> PROBLEM TO SOLVE:
Your response should contain each line of the data that includes "current".

> Stored items:
------------------------------------------------

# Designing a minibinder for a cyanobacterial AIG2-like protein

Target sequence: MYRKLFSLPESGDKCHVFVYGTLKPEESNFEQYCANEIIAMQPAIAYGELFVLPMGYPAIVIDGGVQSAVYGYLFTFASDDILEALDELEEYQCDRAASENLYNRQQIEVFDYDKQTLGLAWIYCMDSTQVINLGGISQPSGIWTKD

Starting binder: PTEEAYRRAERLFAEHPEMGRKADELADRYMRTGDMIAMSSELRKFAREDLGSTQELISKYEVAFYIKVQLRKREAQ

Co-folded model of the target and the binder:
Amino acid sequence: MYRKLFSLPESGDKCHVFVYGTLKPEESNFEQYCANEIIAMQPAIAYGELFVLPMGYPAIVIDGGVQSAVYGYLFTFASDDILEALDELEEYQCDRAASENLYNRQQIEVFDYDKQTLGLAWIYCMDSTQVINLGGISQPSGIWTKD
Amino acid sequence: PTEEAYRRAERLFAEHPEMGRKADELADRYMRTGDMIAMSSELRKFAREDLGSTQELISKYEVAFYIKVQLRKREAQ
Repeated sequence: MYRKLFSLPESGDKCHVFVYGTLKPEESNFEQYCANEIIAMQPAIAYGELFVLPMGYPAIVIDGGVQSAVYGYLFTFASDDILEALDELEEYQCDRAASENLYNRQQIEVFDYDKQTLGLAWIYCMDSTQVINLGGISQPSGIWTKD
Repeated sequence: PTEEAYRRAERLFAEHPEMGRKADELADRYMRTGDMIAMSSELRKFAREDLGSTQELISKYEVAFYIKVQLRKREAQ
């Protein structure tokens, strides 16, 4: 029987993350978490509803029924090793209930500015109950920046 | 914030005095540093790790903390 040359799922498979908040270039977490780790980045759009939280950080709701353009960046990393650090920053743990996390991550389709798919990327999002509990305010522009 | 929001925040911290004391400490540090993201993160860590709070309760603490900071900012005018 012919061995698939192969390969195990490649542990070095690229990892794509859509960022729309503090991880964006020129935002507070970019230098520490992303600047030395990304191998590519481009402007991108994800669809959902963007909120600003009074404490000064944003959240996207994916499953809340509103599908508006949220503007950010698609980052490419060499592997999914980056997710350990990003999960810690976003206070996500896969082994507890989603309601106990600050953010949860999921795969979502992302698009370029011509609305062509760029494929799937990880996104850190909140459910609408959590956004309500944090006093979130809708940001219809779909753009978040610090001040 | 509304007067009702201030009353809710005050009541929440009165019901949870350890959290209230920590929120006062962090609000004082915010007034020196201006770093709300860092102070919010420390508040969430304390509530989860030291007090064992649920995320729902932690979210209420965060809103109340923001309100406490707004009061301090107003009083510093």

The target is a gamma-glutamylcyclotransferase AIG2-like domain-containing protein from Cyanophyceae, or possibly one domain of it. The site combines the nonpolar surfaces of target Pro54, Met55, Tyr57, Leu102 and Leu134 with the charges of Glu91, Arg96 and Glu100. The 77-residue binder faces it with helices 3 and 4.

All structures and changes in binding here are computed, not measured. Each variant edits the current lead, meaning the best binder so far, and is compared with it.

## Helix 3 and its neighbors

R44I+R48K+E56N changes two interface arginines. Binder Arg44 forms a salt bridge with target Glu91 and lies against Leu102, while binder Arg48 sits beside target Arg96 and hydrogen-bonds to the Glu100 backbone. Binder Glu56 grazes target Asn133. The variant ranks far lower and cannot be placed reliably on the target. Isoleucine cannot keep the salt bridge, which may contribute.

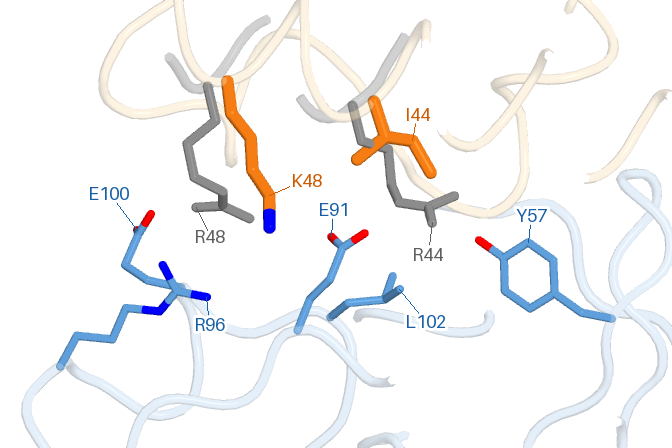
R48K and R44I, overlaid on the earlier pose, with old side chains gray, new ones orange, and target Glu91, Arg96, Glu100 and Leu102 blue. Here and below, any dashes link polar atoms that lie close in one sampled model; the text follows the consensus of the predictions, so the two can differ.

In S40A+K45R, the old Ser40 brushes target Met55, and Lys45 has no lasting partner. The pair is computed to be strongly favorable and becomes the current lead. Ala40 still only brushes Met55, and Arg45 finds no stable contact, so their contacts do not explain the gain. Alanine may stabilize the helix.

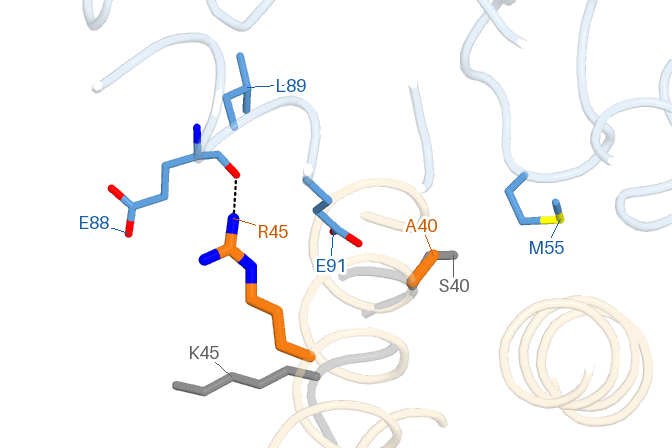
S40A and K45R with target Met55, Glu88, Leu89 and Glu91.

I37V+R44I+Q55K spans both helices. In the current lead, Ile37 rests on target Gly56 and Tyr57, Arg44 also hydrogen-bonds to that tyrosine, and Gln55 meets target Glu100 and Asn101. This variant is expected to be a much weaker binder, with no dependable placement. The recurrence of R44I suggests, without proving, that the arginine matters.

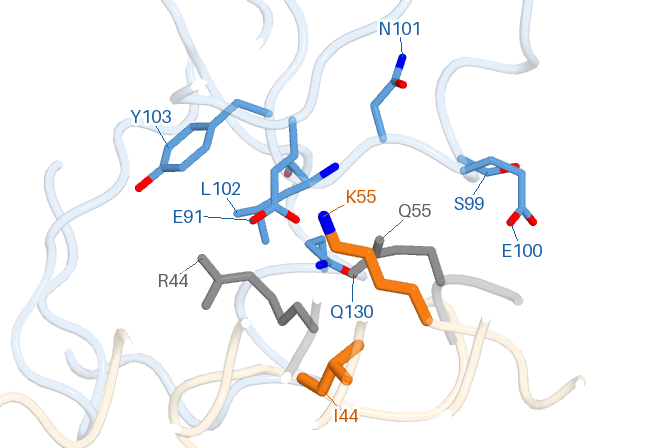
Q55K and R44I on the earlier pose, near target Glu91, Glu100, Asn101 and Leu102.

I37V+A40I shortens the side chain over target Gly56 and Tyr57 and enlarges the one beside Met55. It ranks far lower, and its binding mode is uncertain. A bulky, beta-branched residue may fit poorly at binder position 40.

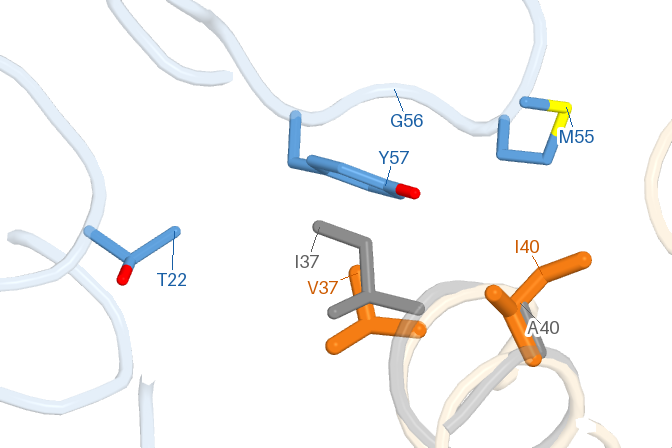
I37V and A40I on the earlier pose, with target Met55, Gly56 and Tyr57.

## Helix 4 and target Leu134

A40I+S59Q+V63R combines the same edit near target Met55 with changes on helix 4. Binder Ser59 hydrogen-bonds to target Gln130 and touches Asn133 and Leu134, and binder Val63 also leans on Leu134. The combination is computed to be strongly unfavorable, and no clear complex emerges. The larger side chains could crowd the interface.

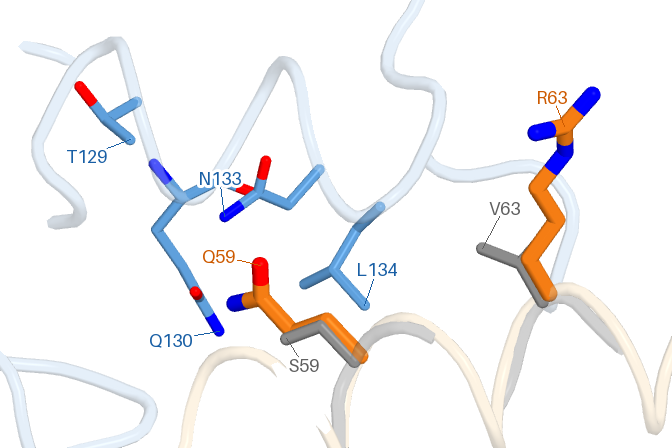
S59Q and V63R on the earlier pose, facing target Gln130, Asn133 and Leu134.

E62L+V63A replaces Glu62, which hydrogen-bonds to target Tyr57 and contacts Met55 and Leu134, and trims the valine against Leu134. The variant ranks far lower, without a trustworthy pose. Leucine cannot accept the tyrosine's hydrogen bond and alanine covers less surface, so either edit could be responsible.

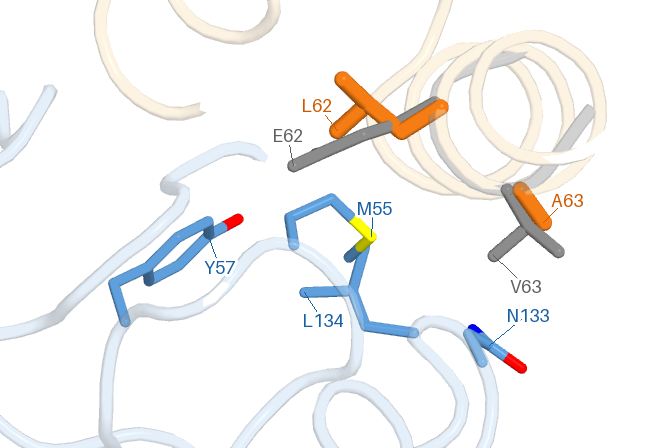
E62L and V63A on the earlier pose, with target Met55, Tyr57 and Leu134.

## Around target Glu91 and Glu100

------------------------------------------------

> THE ANSWER:
All structures and changes in binding here are computed, not measured. Each variant edits the current lead, meaning the best binder so far, and is compared with it.
In S40A+K45R, the old Ser40 brushes target Met55, and Lys45 has no lasting partner. The pair is computed to be strongly favorable and becomes the current lead. Ala40 still only brushes Met55, and Arg45 finds no stable contact, so their contacts do not explain the gain. Alanine may stabilize the helix.
I37V+R44I+Q55K spans both helices. In the current lead, Ile37 rests on target Gly56 and Tyr57, Arg44 also hydrogen-bonds to that tyrosine, and Gln55 meets target Glu100 and Asn101. This variant is expected to be a much weaker binder, with no dependable placement. The recurrence of R44I suggests, without proving, that the arginine matters.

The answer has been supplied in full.